SRIHARIKOTA, August 19; Following the detection of a fuel leakage barely an hour from lift-off, the Indian Space Research Organisation (ISRO) aborted its Geosynchronous Satellite Launch Vehicle (GSLV), the GSLV-D5 mission that was to place in orbit the advanced communication satellite GSAT-14, from the Sriharikota spaceport.
The leakage was reportedly noticed during the loading of liquid propellants for the second stage. The 49-metre tall GSLV-D5 adopts a three-stage fuel cycle—the core solid stage, four liquid propellant strap-ons and second stage and a cryogenic upper stage.
This is the third straight time that the ISRO is being caught up in a cryogenic nemesis with its previous two GSLV missions with a home-wired cryogenic upper stage — in April and December 2010 — ending in failure.

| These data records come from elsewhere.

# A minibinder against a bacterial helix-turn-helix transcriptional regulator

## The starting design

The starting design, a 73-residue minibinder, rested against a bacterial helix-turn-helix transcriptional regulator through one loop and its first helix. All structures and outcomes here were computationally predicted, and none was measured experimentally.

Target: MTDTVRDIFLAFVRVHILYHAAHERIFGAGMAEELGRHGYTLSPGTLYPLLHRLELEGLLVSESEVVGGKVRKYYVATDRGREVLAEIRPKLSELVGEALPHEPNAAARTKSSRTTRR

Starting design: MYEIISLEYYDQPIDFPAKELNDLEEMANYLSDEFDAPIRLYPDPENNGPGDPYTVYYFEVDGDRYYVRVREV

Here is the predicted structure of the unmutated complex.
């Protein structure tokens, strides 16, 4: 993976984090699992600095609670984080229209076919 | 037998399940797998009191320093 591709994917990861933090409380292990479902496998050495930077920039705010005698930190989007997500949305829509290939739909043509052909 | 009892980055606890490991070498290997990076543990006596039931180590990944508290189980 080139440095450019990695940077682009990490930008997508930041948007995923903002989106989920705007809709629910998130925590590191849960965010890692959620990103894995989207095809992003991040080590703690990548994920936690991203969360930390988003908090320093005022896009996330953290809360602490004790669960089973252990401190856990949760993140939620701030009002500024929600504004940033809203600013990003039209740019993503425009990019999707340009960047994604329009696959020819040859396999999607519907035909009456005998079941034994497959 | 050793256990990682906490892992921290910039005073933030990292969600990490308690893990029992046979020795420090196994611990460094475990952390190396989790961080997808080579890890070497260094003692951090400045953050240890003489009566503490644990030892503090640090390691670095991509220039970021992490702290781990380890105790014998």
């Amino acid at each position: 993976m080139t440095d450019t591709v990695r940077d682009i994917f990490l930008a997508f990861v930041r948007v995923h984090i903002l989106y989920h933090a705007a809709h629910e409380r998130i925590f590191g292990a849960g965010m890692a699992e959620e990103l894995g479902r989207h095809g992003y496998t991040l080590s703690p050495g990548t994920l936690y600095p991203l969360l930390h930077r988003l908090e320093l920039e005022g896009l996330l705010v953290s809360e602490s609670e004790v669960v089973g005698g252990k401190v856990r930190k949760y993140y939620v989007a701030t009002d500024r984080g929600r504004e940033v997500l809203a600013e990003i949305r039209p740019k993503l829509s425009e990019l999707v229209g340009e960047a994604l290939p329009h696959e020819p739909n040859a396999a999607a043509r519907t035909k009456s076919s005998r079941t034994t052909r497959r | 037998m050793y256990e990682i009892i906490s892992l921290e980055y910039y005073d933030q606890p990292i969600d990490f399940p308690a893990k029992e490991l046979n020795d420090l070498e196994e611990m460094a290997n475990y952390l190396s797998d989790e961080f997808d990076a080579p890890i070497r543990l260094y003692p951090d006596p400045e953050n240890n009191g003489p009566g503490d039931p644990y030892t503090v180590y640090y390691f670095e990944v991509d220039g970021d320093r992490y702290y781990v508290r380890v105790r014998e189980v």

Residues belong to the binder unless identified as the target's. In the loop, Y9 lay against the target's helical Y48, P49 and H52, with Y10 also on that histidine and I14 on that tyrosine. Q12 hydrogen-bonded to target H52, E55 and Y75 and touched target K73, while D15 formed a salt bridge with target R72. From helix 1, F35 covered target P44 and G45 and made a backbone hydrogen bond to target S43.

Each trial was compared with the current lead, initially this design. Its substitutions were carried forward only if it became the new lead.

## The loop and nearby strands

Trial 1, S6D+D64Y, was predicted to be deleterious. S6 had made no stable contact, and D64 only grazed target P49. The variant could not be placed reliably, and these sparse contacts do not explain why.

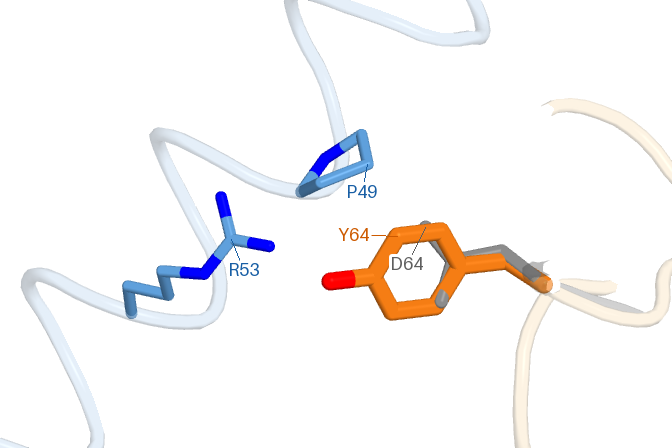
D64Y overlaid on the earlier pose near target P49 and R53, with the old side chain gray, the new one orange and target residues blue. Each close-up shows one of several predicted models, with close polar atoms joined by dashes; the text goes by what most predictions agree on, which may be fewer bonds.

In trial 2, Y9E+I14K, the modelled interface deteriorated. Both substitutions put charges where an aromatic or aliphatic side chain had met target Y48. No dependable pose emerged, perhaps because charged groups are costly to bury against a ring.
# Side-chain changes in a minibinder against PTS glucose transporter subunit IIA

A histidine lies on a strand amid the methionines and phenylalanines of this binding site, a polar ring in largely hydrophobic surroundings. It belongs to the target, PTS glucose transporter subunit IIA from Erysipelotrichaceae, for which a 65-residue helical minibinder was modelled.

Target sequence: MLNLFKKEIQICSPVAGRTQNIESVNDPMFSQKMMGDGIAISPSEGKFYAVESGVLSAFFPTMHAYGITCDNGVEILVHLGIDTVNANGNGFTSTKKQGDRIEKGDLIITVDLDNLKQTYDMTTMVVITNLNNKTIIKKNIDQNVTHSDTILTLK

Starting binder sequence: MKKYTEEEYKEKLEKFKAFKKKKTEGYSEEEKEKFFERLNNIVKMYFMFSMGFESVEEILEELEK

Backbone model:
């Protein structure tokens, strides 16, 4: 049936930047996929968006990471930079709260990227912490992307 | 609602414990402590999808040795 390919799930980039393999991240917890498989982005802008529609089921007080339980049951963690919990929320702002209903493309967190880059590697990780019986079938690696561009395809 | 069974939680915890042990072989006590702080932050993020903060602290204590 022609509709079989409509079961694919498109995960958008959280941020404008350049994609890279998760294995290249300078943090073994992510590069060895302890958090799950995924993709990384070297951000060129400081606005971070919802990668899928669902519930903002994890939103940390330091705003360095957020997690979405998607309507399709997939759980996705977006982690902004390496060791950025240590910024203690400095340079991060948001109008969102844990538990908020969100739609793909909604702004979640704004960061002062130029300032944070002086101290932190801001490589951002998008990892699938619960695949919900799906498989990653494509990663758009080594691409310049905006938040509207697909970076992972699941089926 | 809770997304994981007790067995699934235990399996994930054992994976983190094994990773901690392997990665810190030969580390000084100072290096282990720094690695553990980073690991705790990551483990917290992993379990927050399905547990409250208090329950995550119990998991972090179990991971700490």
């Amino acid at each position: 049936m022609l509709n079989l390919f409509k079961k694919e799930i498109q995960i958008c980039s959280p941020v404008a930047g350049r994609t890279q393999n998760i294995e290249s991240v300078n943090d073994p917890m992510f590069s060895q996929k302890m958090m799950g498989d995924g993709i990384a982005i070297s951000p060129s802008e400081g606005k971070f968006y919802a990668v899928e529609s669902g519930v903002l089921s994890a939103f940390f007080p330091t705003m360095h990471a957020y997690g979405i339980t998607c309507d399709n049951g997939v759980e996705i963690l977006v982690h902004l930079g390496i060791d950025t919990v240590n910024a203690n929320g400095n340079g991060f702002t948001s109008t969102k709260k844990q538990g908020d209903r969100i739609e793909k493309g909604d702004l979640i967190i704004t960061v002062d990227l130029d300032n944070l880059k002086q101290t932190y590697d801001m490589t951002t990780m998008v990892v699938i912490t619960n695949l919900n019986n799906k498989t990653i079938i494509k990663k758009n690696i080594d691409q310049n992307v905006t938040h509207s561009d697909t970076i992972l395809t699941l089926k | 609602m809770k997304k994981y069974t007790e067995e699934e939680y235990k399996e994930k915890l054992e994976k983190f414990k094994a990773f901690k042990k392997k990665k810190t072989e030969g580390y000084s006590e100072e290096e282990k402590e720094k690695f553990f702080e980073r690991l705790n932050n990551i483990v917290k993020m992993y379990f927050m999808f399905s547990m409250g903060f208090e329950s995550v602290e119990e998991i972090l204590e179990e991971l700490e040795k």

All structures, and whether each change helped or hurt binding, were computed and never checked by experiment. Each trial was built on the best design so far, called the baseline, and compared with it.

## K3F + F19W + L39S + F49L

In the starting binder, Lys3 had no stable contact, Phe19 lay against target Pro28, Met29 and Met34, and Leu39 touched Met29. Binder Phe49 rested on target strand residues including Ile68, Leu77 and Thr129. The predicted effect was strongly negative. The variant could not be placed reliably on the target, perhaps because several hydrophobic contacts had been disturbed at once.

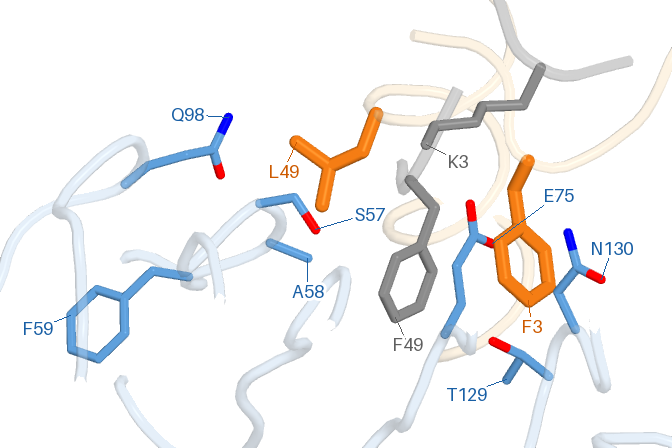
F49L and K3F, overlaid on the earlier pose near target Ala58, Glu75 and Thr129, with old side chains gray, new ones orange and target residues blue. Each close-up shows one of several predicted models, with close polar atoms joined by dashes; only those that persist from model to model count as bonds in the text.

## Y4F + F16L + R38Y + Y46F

“The countdown was progressing well, but about two before lift-off, we observed a leak in the fuel systems. Because of this, we are calling off the launch,” ISRO Chairman K. Radhakrishnan later told a press conference.
A new date, Dr. Radhakrishnan said, would be finalised only after the ISRO team undertook a detailed assessment to identify the cause of the leak and the actions that need to be taken.
The immediate task of the ISRO team was to drain out the liquid propellants that was loaded for the second stage and the four liquid L40 strap-ons of the rocket. The GSLV-D5 has been hauled back to Vehicle Assembly Building.